Nigeria’s recently declared National Security Emergency may fail to deliver lasting peace unless it is complemented by state policing reforms and the institutional deployment of forest guards to reclaim ungoverned spaces, according to a new report by public policy think-tank Nextier.
The report warns that although President Bola Ahmed Tinubu’s declaration of a National Security Emergency on 26 November 2025 sent a strong political signal, its current structure is “in danger of becoming a kinetic stopgap rather than a transformative security strategy” if it continues to rely largely on troop expansion.
Authored by governance and peacebuilding expert at Nextier, Dr Ndidi (Anyanwu) Njoku, the analysis argues that insecurity in Nigeria has become increasingly mobile, economically driven and rooted in governance vacuums—dynamics that cannot be reversed by recruitment-heavy or reactive security responses alone.
“The evidence is clear: insecurity is no longer confined to traditional epicentres,” the report states, noting that armed groups now adapt faster than the state’s reactive deployments.
The report noted that without reforms that prioritise intelligence integration, community trust, economic stabilisation and gender inclusion, Nigeria risks repeating cycles of overstretch and reactive security operations.
To avert this outcome, the report outlines policy recommendations anchored on a new national security paradigm, calling for a shift away from force-based responses toward intelligence dominance, territorial governance and community partnership.

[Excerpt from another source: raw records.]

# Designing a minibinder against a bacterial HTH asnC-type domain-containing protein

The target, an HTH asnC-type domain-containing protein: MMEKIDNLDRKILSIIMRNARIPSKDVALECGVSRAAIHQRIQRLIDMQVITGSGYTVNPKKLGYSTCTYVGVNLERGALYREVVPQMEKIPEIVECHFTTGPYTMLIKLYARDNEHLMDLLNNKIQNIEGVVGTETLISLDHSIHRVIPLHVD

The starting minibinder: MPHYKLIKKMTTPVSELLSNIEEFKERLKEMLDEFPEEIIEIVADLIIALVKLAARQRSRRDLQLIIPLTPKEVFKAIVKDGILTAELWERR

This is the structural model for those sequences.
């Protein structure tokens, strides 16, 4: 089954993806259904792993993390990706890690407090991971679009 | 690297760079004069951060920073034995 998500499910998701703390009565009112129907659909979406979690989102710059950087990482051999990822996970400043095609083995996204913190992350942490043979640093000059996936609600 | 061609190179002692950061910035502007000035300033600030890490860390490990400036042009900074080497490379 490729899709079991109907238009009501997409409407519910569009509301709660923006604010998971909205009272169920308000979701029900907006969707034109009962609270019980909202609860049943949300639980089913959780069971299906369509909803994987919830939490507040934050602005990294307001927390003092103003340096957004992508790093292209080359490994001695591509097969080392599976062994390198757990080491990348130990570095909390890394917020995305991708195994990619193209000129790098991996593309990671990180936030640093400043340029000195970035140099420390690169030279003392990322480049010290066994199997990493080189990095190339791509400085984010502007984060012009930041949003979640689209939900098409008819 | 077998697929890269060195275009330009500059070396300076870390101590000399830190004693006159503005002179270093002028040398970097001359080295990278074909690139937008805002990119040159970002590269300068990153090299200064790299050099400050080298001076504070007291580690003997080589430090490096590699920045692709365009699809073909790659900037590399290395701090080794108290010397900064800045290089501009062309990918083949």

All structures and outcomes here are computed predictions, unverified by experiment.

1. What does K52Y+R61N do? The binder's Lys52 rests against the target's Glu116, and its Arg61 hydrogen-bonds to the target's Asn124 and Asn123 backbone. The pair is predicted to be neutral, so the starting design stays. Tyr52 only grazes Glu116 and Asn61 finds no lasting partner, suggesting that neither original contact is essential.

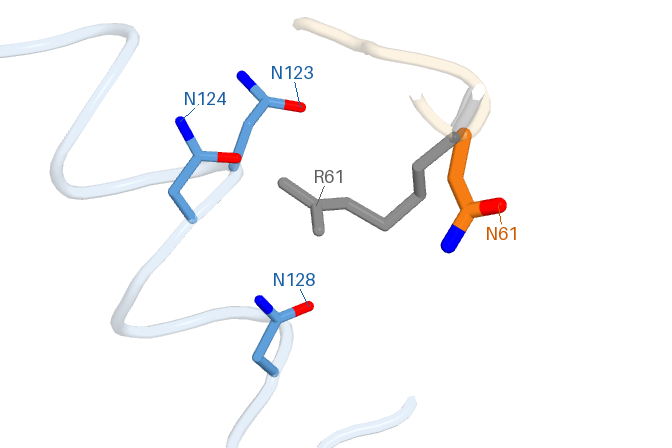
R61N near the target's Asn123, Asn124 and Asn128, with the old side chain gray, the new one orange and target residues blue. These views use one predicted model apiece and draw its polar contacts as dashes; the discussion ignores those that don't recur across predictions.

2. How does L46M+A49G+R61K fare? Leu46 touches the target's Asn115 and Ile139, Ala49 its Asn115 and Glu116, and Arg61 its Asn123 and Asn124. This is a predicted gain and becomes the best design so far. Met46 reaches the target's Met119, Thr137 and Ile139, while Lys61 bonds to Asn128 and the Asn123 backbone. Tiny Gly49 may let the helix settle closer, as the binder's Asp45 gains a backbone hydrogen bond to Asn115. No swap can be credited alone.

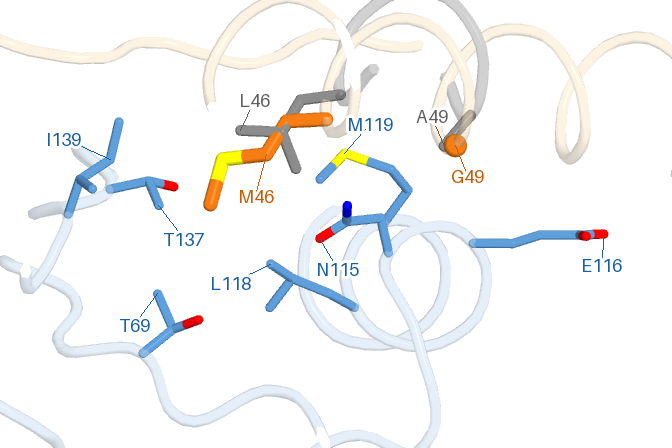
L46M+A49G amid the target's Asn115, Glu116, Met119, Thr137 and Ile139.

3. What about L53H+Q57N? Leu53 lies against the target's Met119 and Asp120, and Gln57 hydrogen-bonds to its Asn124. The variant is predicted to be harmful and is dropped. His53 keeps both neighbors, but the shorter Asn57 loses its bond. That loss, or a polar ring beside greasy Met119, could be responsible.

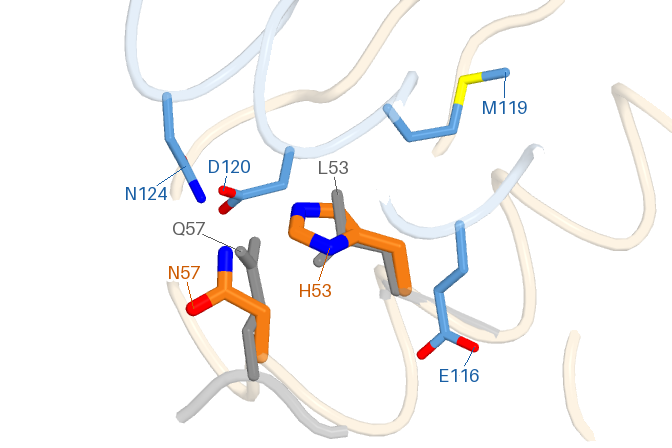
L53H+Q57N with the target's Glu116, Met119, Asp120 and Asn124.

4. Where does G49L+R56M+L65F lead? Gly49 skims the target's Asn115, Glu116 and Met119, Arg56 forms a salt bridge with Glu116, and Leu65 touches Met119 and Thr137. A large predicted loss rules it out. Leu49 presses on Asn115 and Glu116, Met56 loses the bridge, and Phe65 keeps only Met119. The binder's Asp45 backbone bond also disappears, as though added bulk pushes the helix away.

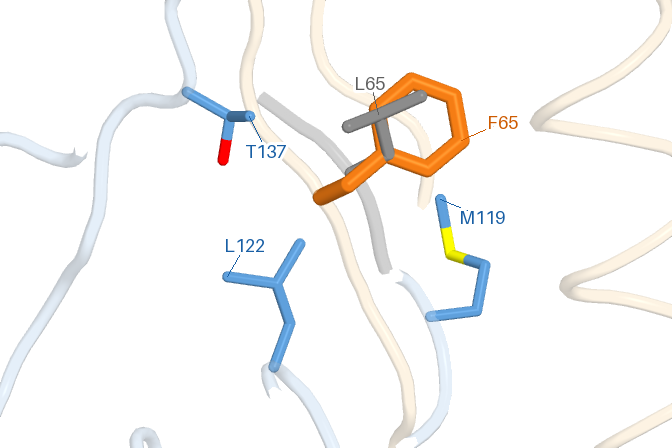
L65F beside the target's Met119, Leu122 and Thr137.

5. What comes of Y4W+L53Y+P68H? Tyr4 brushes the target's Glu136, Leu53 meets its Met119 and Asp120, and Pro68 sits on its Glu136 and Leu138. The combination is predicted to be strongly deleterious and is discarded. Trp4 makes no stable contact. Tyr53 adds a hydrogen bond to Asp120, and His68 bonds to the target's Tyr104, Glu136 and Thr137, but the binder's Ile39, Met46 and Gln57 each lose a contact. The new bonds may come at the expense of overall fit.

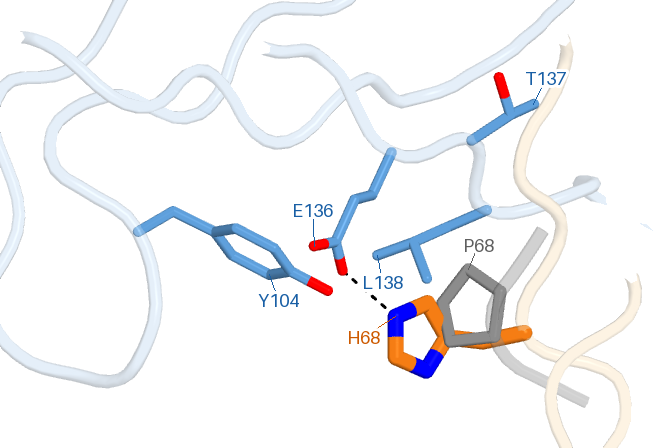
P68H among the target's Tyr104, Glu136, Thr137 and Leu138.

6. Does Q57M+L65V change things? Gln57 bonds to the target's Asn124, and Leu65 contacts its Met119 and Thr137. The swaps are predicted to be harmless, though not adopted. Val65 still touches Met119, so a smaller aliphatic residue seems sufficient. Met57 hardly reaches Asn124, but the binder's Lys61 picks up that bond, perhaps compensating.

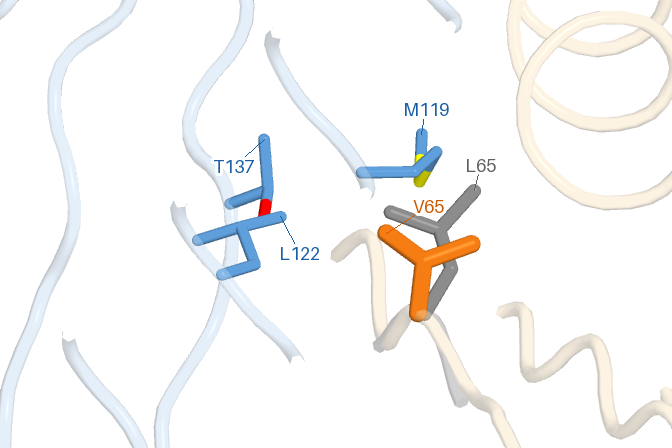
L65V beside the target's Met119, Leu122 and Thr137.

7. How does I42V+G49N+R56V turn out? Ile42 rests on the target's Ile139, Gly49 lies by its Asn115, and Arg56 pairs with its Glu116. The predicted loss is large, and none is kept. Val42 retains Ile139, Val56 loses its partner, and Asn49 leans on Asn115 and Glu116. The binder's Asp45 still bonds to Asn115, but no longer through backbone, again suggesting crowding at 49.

Central to this approach is the urgent establishment of integrated intelligence fusion centres linking the Department of State Services (DSS), police and military intelligence with state-level security actors.
These centres, the report says, should connect real-time threat detection directly to rapid-response units to enable prevention rather than post-attack reaction.
Another major recommendation is denying armed groups access to ungoverned spaces, just as the report calls for the institutionalisation of forest guards and their integration with border security and agro-ranger units to regain control of forest corridors and rural sanctuaries used by non-state armed groups.
At the grassroots level, Nextier urges stronger Local Government Area security coordination, revitalisation of traditional justice systems and the expansion of community policing to resolve land and resource disputes before they escalate into violence.
Human rights compliance and transparent oversight, the report adds, must be treated as operational necessities rather than optional safeguards, warning that abuses and shrinking civic space erode public trust, weaken intelligence flows and ultimately fuel insecurity.
On policing reform, Nextier supports the President’s proposal to amend the Police Act to allow state policing but cautions that it must be pursued as a sequenced institutional reform, not an emergency fix.
The report stresses the need for enforceable federal standards, mandatory intelligence sharing and independent oversight mechanisms to prevent abuse.
The report concludes that emergency security measures must be paired with targeted socioeconomic interventions, including livelihood programmes, rural development initiatives and reintegration pathways for at-risk youth, to reduce recruitment into armed groups and prevent relapse into violence.